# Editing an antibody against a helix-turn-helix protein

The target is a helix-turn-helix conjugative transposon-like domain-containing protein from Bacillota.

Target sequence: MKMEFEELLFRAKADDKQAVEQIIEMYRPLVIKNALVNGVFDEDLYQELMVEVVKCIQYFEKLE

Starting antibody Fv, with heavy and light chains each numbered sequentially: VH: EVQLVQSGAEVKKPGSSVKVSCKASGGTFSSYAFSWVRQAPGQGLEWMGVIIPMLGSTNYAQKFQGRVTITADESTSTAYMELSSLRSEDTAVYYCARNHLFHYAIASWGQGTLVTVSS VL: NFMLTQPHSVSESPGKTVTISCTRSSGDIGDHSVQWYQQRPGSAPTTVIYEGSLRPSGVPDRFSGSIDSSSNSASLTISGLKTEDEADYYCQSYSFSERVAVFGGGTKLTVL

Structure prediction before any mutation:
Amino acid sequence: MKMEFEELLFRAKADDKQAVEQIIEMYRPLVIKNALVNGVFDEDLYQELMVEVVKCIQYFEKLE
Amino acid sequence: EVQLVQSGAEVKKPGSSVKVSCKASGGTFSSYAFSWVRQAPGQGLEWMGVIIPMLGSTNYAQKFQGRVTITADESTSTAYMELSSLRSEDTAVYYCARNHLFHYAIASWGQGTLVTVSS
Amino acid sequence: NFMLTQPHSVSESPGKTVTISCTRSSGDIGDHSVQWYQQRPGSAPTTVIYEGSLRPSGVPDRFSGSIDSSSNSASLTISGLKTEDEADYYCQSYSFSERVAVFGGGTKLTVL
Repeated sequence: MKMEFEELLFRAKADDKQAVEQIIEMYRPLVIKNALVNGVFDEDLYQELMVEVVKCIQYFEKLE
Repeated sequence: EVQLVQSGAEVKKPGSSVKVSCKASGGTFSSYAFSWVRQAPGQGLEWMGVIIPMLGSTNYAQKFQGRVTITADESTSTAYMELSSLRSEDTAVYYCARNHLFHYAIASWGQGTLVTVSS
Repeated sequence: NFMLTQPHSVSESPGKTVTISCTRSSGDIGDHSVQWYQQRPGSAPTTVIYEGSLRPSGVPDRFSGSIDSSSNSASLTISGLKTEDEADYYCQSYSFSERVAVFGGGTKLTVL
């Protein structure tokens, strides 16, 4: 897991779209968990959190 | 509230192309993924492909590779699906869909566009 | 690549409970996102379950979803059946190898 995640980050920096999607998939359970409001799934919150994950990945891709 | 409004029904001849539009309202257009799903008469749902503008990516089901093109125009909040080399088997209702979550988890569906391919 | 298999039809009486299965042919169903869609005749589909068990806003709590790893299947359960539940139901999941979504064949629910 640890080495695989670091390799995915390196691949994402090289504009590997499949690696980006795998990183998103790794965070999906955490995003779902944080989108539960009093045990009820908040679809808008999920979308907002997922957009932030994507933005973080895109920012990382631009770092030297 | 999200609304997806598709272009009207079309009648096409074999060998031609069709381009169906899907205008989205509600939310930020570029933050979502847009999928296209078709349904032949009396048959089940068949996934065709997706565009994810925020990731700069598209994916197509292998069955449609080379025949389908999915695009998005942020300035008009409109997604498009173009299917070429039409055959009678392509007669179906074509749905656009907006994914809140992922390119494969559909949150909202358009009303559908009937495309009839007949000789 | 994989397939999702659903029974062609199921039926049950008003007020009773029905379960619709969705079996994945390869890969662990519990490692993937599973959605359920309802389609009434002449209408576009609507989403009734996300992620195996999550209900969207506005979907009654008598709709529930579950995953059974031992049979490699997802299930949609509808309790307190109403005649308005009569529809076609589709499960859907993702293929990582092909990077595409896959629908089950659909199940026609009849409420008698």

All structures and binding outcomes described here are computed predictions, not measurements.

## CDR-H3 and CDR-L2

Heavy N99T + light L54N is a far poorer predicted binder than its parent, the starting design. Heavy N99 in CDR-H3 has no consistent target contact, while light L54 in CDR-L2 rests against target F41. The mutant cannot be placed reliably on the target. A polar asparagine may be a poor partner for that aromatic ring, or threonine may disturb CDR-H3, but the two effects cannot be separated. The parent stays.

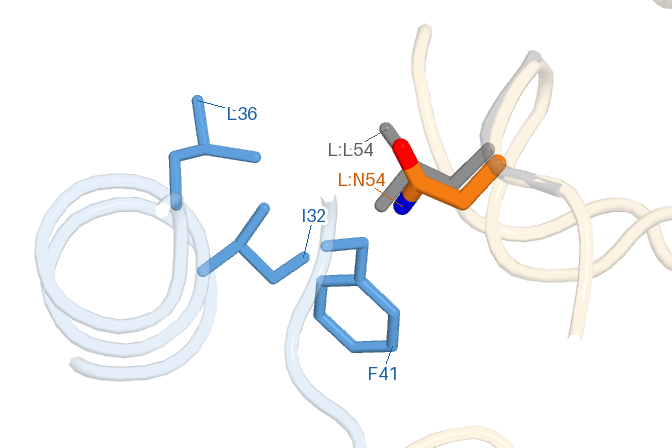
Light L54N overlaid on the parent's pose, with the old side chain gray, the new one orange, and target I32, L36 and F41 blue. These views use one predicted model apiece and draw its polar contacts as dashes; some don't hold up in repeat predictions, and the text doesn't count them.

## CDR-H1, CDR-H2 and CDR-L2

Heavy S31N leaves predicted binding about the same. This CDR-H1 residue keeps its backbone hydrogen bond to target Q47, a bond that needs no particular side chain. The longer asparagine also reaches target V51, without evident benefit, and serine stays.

☆ ☆ ☆ ☆ ☆ ☆ ☆

TASK GOAL:
None of the pictures should be copied, but every record above must be returned exactly.

TASK OUTPUT:
# Editing an antibody against a helix-turn-helix protein

The target is a helix-turn-helix conjugative transposon-like domain-containing protein from Bacillota.

Target sequence: MKMEFEELLFRAKADDKQAVEQIIEMYRPLVIKNALVNGVFDEDLYQELMVEVVKCIQYFEKLE

Starting antibody Fv, with heavy and light chains each numbered sequentially: VH: EVQLVQSGAEVKKPGSSVKVSCKASGGTFSSYAFSWVRQAPGQGLEWMGVIIPMLGSTNYAQKFQGRVTITADESTSTAYMELSSLRSEDTAVYYCARNHLFHYAIASWGQGTLVTVSS VL: NFMLTQPHSVSESPGKTVTISCTRSSGDIGDHSVQWYQQRPGSAPTTVIYEGSLRPSGVPDRFSGSIDSSSNSASLTISGLKTEDEADYYCQSYSFSERVAVFGGGTKLTVL

Structure prediction before any mutation:
Amino acid sequence: MKMEFEELLFRAKADDKQAVEQIIEMYRPLVIKNALVNGVFDEDLYQELMVEVVKCIQYFEKLE
Amino acid sequence: EVQLVQSGAEVKKPGSSVKVSCKASGGTFSSYAFSWVRQAPGQGLEWMGVIIPMLGSTNYAQKFQGRVTITADESTSTAYMELSSLRSEDTAVYYCARNHLFHYAIASWGQGTLVTVSS
Amino acid sequence: NFMLTQPHSVSESPGKTVTISCTRSSGDIGDHSVQWYQQRPGSAPTTVIYEGSLRPSGVPDRFSGSIDSSSNSASLTISGLKTEDEADYYCQSYSFSERVAVFGGGTKLTVL
Repeated sequence: MKMEFEELLFRAKADDKQAVEQIIEMYRPLVIKNALVNGVFDEDLYQELMVEVVKCIQYFEKLE
Repeated sequence: EVQLVQSGAEVKKPGSSVKVSCKASGGTFSSYAFSWVRQAPGQGLEWMGVIIPMLGSTNYAQKFQGRVTITADESTSTAYMELSSLRSEDTAVYYCARNHLFHYAIASWGQGTLVTVSS
Repeated sequence: NFMLTQPHSVSESPGKTVTISCTRSSGDIGDHSVQWYQQRPGSAPTTVIYEGSLRPSGVPDRFSGSIDSSSNSASLTISGLKTEDEADYYCQSYSFSERVAVFGGGTKLTVL
């Protein structure tokens, strides 16, 4: 897991779209968990959190 | 509230192309993924492909590779699906869909566009 | 690549409970996102379950979803059946190898 995640980050920096999607998939359970409001799934919150994950990945891709 | 409004029904001849539009309202257009799903008469749902503008990516089901093109125009909040080399088997209702979550988890569906391919 | 298999039809009486299965042919169903869609005749589909068990806003709590790893299947359960539940139901999941979504064949629910 640890080495695989670091390799995915390196691949994402090289504009590997499949690696980006795998990183998103790794965070999906955490995003779902944080989108539960009093045990009820908040679809808008999920979308907002997922957009932030994507933005973080895109920012990382631009770092030297 | 999200609304997806598709272009009207079309009648096409074999060998031609069709381009169906899907205008989205509600939310930020570029933050979502847009999928296209078709349904032949009396048959089940068949996934065709997706565009994810925020990731700069598209994916197509292998069955449609080379025949389908999915695009998005942020300035008009409109997604498009173009299917070429039409055959009678392509007669179906074509749905656009907006994914809140992922390119494969559909949150909202358009009303559908009937495309009839007949000789 | 994989397939999702659903029974062609199921039926049950008003007020009773029905379960619709969705079996994945390869890969662990519990490692993937599973959605359920309802389609009434002449209408576009609507989403009734996300992620195996999550209900969207506005979907009654008598709709529930579950995953059974031992049979490699997802299930949609509808309790307190109403005649308005009569529809076609589709499960859907993702293929990582092909990077595409896959629908089950659909199940026609009849409420008698």

All structures and binding outcomes described here are computed predictions, not measurements.

## CDR-H3 and CDR-L2

Heavy N99T + light L54N is a far poorer predicted binder than its parent, the starting design. Heavy N99 in CDR-H3 has no consistent target contact, while light L54 in CDR-L2 rests against target F41. The mutant cannot be placed reliably on the target. A polar asparagine may be a poor partner for that aromatic ring, or threonine may disturb CDR-H3, but the two effects cannot be separated. The parent stays.

Light L54N overlaid on the parent's pose, with the old side chain gray, the new one orange, and target I32, L36 and F41 blue. These views use one predicted model apiece and draw its polar contacts as dashes; some don't hold up in repeat predictions, and the text doesn't count them.

## CDR-H1, CDR-H2 and CDR-L2

Heavy S31N leaves predicted binding about the same. This CDR-H1 residue keeps its backbone hydrogen bond to target Q47, a bond that needs no particular side chain. The longer asparagine also reaches target V51, without evident benefit, and serine stays.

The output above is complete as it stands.